Actually I just read some stuff in the manual.

Section 9.2 does give the boot process information on physical addresses corresponding to physical frames of memory.

I suppose this would do, and also seems to imply that lack of an IOMMU only voids the assurance warranty.

On Sat, Dec 26, 2015 at 2:24 AM, Corey Richardson <corey@octayn.net> wrote:
On Fri, Dec 25, 2015 at 11:19:55PM -0800, Raymond Jennings wrote:
> Speaking of which, how exactly does seL4 enforce no dma on systems without
> an IOMMU?
>

I've been unable to determine this myself. Consider the example of an ATA
controller: it seems you could put any arbitrary address in the PRDT and have
it spray disk contents into physical memory. In this case, all one needs is an
IOPort for that device's range on the IO bus and potentially for its place in
PCI configuration space (to enable bus mastering).
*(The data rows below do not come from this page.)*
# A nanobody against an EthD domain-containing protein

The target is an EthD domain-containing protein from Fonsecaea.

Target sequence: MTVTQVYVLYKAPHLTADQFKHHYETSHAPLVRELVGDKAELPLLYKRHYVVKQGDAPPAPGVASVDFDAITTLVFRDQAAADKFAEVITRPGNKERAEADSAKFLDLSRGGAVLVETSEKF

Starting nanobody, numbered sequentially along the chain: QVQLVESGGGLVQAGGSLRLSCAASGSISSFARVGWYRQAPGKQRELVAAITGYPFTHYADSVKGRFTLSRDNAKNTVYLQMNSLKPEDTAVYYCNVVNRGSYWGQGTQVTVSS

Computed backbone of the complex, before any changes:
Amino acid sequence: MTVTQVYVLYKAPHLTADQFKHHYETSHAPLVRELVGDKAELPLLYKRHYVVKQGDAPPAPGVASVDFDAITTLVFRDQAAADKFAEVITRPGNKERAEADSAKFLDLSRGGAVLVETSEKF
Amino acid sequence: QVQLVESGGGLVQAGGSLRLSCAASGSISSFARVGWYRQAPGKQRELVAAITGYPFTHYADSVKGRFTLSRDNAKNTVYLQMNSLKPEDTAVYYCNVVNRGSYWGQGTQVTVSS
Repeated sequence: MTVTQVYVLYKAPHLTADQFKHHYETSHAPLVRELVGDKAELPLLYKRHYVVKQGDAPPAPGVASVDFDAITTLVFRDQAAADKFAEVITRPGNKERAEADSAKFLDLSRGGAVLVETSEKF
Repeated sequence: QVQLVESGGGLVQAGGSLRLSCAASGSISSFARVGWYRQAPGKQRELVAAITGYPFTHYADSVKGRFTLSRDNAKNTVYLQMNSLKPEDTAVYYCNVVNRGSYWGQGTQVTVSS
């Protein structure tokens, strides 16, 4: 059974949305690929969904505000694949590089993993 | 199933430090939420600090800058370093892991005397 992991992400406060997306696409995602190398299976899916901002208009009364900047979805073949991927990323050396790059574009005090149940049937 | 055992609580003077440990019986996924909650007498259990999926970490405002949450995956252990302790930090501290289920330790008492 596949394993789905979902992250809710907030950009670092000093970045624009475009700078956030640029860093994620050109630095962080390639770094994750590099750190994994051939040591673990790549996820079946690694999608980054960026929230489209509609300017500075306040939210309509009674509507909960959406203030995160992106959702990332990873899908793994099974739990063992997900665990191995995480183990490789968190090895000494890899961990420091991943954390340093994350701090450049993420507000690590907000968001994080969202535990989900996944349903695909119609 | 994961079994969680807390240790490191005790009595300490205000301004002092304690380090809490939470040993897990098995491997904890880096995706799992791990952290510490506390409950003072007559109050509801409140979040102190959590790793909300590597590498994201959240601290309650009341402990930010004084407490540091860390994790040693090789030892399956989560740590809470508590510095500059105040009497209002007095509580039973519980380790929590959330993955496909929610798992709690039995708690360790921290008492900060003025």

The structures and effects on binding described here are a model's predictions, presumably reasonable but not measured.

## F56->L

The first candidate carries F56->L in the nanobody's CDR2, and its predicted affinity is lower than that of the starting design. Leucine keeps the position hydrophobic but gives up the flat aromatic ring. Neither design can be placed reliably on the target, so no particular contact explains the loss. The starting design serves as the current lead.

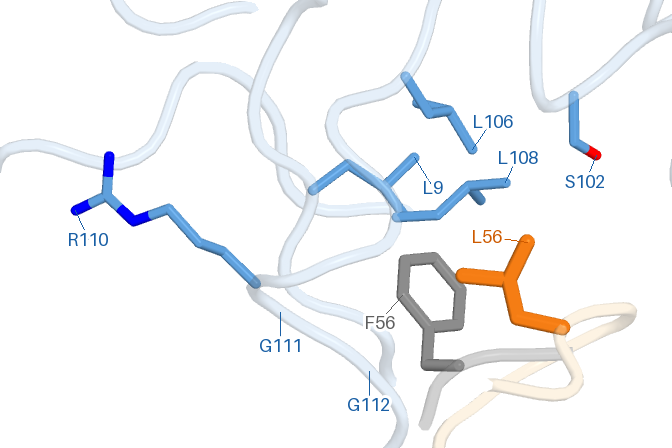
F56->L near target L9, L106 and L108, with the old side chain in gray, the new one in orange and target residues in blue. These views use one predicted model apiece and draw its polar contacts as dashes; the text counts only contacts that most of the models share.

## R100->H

The manual seems to be self-contradictory here. In the section about the
BootInfo it indicates that the physical addresses are given to initiate DMA
when no IOMMU is present, but the IOSpace section states that to use DMA an
IOMMU must be used.

I can't really find any way that this is enforced or could be enforced by the
kernel. In userland it can be done quite easily by just not giving out
IOPorts.

> Also, what if the DMA controllers had its own device driver and the seL4
> kernel could be instructed to do the DMA buffer management itself and
> simply not allow any "userland" code to touch the DMA controller?  Maybe if
> you have an untyped memory cap you can pass it to the kernel and ask it to
> be "mapped" to the dma controller.
>

Most DMA these days doesn't happen through any centralized "DMA controller",
but rather each device on the PCIe network can do DMA on its own if it is
enabled as a "bus master". This is why the IOMMU is critical - it provides a
single mechanism to enforce memory access policy when all sorts of devices
want to access memory, possibly without any other interaction with the host
CPU.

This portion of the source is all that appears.